More significantly, it gave some insight into Modi’s thinking and general thrust of the direction in which he wants India to be heading. Those looking for a reformist agenda were, however, disappointed. Of course, his detractors in the Congress thought it was more of an election campaign speech.
From this speech and the recent statements that Modi has been making it is clear that he is a man of action, result oriented and wants to make a mark in history. Clearly, he wants to transform India into a major powerhouse by boosting its economy and enhancing its political clout. Having risen from a humble background he feels for the poor and the masses of India. His initial comment that he is speaking to the people of India as its ‘prime servant’ not as its ‘prime minister’ was meant to assure the public that he had come to serve and not to lord over them. Modi made “a solemn pledge to work for the poor, oppressed and the Dalits”. His speech was also a call for unity and for harnessing India’s enormous potential and reviving its glorious heritage. All along, his emphasis is on the peoples’ well-being and his rhetoric was based around the idea that nations are built by them and not by governments.

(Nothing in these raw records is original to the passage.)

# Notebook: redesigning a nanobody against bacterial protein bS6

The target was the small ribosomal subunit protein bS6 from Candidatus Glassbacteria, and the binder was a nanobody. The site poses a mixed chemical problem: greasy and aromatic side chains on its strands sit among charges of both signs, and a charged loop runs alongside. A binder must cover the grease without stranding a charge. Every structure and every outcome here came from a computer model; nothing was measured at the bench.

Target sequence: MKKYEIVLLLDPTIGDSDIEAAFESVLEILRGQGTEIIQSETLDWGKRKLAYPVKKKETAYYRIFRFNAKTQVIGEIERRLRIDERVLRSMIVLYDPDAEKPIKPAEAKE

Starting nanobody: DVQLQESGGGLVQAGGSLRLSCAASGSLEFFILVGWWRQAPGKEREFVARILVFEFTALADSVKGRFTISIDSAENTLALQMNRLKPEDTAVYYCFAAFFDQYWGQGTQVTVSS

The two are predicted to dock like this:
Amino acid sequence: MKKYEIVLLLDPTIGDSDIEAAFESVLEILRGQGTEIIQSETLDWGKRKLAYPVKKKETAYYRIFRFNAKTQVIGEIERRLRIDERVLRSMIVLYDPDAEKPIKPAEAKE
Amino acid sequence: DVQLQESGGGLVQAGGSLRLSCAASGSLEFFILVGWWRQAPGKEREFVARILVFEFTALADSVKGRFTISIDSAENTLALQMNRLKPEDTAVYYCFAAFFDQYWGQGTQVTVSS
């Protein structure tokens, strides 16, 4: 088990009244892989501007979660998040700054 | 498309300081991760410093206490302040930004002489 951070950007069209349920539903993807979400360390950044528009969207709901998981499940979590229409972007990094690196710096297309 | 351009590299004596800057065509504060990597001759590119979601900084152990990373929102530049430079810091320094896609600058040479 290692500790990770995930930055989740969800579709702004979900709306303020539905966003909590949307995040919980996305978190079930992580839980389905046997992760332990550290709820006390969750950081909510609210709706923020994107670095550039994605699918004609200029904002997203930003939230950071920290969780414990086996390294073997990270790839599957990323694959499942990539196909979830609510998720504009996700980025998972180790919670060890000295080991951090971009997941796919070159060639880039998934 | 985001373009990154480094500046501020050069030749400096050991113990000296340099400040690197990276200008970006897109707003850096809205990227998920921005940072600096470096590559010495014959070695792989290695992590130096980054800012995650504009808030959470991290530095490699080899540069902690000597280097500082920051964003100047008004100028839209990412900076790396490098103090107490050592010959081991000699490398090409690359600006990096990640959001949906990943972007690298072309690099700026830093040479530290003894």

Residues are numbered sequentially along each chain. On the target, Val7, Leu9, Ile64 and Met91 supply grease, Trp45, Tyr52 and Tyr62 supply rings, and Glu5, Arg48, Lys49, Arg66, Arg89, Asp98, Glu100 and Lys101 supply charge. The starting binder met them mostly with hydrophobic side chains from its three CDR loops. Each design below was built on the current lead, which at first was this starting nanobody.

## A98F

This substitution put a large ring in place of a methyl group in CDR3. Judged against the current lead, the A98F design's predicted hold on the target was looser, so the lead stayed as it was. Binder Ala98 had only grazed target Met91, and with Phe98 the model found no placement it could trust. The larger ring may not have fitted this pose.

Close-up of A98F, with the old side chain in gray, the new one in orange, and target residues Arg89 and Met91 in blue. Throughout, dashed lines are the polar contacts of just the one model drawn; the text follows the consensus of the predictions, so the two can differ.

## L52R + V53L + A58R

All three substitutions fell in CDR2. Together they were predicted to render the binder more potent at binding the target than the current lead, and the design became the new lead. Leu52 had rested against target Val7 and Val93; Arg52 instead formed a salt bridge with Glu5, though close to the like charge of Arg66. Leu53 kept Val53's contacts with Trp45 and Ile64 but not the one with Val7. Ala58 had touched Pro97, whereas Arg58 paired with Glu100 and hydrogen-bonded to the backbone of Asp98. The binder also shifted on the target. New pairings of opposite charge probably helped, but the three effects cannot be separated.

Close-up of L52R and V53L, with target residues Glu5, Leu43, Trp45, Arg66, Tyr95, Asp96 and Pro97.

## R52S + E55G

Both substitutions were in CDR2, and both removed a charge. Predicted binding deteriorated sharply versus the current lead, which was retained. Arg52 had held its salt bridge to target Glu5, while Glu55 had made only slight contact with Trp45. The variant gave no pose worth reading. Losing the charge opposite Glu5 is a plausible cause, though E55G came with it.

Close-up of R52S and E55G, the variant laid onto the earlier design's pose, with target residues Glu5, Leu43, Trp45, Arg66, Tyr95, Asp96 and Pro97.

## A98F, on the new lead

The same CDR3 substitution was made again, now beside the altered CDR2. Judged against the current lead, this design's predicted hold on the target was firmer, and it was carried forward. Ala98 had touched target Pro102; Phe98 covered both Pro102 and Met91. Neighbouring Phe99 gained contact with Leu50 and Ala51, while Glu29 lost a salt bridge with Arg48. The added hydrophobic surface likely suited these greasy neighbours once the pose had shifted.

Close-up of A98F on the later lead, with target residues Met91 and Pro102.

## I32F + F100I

He wants to reform the government and break the bureaucratic hold and rivalry between and within government departments. This will be a tough nut to crack because bureaucracies resist change. Modi realises that unless India does not build a strong infrastructure and focuses on education it can never compete with China or be a part of the modern world. It is for this reason that he wants to be the flag bearer of economic modernisation. Surely, he has to distance himself from the hard-line Hindu fundamentalists of his party if he wants to succeed, because modernisation and fundamentalism seldom go together. Nor can he be inclusive and unite the country if he fails in reining his hard liners.
A question mark remains over his attitude towards the Muslims and other minorities. It is only natural to be sceptical because of the massacre of the Muslims that occurred in Gujarat when Modi was the chief minister there. Had Pakistan’s own record in dealing with the minorities been any better, we would be morally in a better position to fault others.
Modi’s emphasis on eradication of social crimes and empowerment of women was an important element of his speech. For a prime minister to speak with such candour on subjects that remain taboo in political discourse at least in South Asia was a good beginning. India has been humiliated by a series of high-profile cases of rape and the government and society have been indifferent in dealing with the crime. His advice to parents to keep their sons on the right track and not focus on girls alone had a mixed reaction. Critics were quick to point that it would have been better if he had also advised the parliamentarians and members of his party to stop discriminating against women.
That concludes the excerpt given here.